INPUT ->
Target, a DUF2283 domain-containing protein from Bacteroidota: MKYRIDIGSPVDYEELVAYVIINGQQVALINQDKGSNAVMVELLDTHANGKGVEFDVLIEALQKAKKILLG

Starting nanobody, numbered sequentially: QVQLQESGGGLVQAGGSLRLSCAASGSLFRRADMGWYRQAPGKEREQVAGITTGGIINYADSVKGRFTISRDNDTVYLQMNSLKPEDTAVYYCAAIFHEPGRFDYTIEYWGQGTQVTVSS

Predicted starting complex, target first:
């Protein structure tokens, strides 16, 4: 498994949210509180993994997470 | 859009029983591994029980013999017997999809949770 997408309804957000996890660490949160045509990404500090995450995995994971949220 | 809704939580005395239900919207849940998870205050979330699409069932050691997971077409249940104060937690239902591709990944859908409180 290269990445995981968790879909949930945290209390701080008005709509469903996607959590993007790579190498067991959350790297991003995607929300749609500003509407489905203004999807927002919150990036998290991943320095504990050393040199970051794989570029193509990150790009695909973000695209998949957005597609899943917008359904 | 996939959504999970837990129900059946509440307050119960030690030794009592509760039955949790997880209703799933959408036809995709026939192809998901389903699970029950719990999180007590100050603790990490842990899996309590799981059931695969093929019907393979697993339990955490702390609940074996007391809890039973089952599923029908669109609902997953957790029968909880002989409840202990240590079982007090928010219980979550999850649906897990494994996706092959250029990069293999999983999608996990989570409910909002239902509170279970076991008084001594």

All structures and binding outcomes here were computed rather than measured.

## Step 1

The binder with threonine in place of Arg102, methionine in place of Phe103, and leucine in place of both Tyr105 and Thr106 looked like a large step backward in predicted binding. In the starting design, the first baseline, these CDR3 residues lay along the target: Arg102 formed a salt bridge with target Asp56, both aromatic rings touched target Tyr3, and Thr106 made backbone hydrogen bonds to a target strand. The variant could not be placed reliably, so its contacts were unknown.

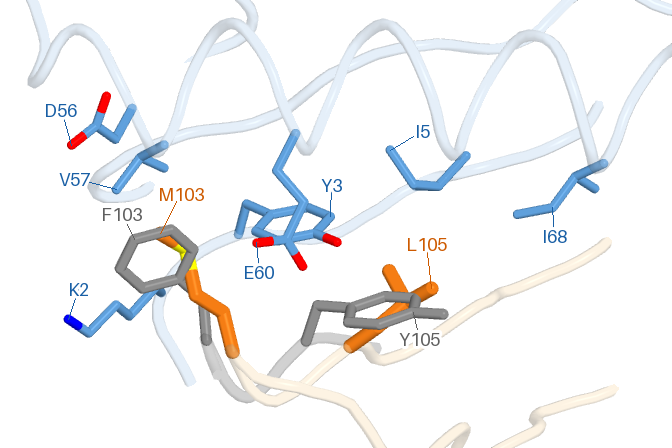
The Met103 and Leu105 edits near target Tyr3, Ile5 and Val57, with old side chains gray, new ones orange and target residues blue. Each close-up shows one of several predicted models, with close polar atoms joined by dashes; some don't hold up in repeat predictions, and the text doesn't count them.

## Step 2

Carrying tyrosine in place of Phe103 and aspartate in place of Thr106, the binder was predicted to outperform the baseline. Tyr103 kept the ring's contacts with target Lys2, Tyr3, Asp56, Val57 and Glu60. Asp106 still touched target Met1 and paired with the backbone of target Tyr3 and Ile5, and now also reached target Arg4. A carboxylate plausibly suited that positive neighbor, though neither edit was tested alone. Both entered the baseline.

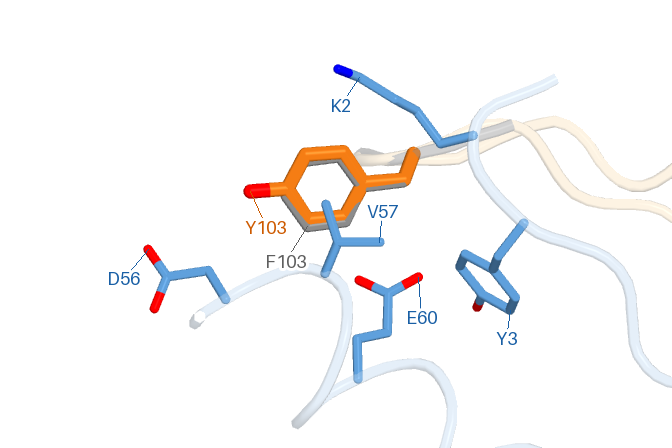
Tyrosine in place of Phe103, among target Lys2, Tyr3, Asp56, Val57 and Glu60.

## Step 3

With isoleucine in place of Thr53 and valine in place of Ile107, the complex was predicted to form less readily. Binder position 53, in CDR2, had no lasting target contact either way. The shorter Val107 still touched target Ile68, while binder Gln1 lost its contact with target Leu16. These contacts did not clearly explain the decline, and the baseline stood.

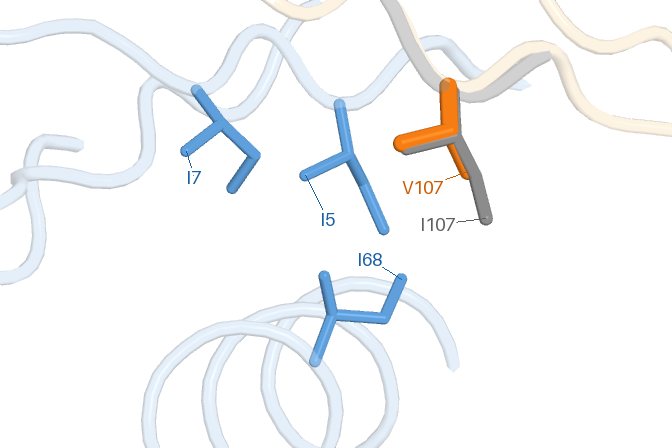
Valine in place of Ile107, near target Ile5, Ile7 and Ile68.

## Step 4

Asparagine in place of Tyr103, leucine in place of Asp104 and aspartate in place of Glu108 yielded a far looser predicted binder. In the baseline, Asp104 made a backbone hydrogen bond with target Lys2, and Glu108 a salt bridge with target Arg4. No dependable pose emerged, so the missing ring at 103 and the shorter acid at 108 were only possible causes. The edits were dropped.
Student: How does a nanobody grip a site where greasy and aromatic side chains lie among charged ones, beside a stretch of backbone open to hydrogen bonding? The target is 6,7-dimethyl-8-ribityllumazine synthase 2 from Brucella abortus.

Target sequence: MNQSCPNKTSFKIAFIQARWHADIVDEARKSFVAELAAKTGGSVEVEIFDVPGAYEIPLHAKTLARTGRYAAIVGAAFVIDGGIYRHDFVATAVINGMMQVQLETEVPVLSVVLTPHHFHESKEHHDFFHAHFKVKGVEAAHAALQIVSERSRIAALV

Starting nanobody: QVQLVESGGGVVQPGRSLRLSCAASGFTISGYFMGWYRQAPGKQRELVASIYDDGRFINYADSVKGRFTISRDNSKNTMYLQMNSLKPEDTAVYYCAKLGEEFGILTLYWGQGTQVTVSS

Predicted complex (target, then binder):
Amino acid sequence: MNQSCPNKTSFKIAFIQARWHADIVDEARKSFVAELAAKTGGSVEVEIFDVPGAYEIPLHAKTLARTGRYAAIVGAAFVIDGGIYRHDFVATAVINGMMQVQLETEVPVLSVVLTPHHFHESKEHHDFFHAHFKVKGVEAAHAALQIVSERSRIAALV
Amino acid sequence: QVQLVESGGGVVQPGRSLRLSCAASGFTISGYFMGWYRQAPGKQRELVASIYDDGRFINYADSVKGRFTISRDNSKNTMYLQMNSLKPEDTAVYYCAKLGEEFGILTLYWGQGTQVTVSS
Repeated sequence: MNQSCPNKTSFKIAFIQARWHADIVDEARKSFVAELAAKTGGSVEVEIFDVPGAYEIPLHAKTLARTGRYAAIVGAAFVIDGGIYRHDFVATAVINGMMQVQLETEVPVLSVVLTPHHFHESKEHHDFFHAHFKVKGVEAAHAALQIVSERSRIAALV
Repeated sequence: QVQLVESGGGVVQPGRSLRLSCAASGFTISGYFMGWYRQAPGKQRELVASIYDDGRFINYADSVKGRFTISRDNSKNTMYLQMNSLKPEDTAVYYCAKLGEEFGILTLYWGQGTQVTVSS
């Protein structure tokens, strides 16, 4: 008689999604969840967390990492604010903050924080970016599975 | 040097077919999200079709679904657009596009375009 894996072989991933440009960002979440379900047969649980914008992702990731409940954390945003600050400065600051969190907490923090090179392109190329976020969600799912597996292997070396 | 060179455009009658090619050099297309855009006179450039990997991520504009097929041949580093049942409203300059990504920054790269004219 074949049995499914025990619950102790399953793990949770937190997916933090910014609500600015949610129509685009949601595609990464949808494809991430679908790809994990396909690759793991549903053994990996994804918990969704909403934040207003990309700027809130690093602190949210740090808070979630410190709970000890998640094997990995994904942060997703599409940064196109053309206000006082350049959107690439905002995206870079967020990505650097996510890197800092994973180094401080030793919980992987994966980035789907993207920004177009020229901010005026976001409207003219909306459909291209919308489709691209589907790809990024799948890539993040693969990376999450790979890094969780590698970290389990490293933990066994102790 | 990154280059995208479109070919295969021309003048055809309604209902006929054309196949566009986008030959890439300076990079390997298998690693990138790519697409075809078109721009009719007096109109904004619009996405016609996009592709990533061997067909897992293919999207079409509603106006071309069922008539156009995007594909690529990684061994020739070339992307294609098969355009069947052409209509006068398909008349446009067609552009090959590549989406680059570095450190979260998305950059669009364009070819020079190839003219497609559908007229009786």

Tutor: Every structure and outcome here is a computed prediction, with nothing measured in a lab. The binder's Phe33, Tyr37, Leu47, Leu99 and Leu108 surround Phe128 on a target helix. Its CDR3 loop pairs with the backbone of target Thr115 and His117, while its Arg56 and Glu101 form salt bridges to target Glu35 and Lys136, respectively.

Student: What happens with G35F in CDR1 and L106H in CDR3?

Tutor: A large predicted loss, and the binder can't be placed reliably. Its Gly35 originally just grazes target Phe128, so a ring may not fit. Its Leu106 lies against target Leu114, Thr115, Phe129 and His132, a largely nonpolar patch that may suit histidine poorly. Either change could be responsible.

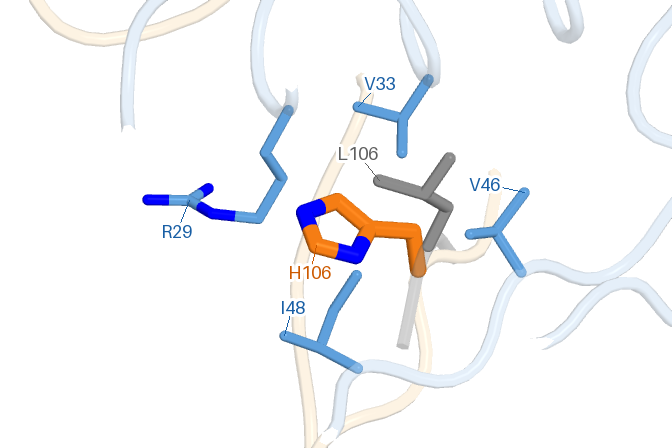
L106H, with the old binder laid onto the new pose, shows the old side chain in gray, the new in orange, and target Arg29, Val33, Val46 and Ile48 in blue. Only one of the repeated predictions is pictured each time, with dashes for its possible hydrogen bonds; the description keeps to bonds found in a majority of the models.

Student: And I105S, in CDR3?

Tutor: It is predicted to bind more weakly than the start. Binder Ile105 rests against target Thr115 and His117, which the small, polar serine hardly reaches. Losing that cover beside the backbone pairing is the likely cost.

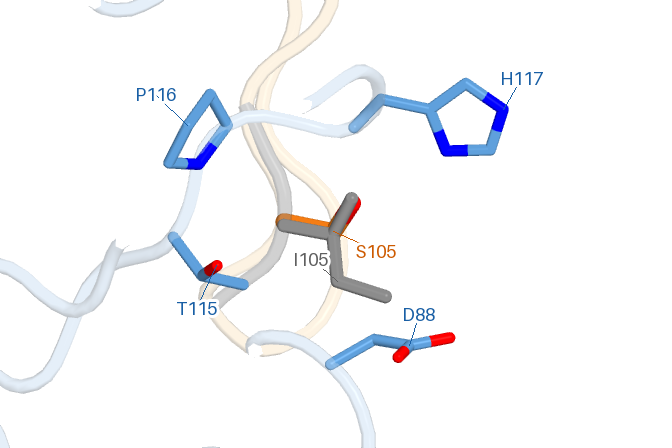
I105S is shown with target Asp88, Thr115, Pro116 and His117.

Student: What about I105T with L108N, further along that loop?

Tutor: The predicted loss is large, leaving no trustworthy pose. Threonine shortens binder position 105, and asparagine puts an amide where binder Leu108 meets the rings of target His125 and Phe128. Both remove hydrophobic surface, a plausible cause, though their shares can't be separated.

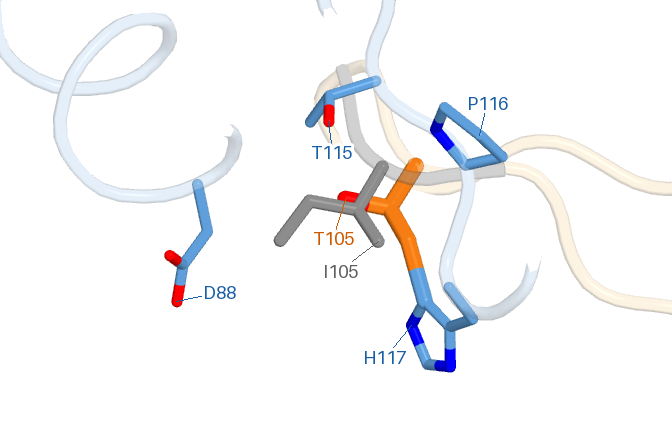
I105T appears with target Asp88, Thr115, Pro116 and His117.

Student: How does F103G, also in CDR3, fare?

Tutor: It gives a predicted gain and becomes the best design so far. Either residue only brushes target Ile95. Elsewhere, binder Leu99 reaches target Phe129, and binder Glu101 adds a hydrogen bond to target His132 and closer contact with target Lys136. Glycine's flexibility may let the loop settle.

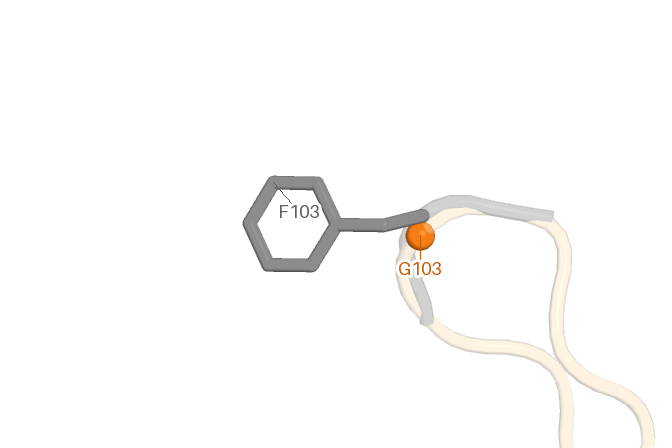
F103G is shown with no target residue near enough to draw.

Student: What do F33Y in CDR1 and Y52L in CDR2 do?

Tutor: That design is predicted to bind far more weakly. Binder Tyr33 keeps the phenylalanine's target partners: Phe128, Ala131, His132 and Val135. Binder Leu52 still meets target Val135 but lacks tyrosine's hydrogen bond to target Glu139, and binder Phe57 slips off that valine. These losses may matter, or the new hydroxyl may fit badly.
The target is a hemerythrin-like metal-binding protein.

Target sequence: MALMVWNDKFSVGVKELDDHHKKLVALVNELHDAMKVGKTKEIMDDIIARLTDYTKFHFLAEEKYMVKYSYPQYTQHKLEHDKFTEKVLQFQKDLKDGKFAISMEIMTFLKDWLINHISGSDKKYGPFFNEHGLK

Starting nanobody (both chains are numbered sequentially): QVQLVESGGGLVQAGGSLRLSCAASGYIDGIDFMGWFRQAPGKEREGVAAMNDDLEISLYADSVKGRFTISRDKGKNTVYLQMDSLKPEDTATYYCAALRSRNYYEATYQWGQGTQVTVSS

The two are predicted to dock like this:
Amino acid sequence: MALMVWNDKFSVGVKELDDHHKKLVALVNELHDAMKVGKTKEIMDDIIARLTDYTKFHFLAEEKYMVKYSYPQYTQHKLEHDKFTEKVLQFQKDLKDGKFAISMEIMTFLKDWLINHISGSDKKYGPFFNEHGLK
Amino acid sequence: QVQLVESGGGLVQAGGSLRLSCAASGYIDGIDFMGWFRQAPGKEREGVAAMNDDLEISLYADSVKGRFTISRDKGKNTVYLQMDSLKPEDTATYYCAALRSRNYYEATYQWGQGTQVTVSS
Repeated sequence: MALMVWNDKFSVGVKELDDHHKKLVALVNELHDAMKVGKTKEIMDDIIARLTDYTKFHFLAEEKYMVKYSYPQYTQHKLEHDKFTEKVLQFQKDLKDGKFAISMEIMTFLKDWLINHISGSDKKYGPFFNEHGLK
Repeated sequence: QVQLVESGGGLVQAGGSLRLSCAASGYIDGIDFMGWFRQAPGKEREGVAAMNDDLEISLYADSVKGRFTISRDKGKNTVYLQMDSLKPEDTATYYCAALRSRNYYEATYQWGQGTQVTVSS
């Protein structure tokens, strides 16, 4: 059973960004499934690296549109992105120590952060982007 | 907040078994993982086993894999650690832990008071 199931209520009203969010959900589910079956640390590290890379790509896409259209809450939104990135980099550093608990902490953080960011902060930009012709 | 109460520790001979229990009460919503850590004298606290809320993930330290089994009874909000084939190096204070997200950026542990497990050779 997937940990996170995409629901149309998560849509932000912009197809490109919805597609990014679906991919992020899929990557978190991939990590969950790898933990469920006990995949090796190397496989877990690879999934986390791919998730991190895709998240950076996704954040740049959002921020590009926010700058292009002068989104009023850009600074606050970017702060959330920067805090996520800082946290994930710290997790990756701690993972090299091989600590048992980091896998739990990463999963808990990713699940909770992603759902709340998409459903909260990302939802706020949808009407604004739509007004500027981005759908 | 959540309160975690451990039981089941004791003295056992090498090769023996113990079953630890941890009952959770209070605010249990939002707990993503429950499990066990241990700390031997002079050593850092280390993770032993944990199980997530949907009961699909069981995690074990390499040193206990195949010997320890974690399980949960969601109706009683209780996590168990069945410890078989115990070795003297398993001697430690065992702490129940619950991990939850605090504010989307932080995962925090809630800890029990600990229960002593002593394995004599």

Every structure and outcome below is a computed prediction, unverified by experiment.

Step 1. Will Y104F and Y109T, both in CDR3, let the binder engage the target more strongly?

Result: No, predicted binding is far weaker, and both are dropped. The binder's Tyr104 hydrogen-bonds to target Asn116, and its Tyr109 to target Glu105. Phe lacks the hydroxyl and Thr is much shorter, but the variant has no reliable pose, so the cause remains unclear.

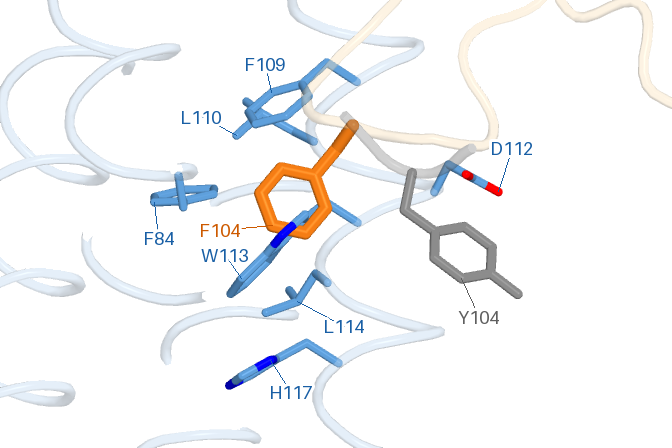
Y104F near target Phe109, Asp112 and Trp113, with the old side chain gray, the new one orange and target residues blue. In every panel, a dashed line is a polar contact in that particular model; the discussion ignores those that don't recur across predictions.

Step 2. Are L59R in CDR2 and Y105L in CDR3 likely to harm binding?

TASK ->
In the listing above, locate the line containing "Starting nanobody (both" and the line containing "The two are". Extract those two lines and every line between them, exactly as written, and only those.

ANSWER SPACE ->
Starting nanobody (both chains are numbered sequentially): QVQLVESGGGLVQAGGSLRLSCAASGYIDGIDFMGWFRQAPGKEREGVAAMNDDLEISLYADSVKGRFTISRDKGKNTVYLQMDSLKPEDTATYYCAALRSRNYYEATYQWGQGTQVTVSS

The two are predicted to dock like this:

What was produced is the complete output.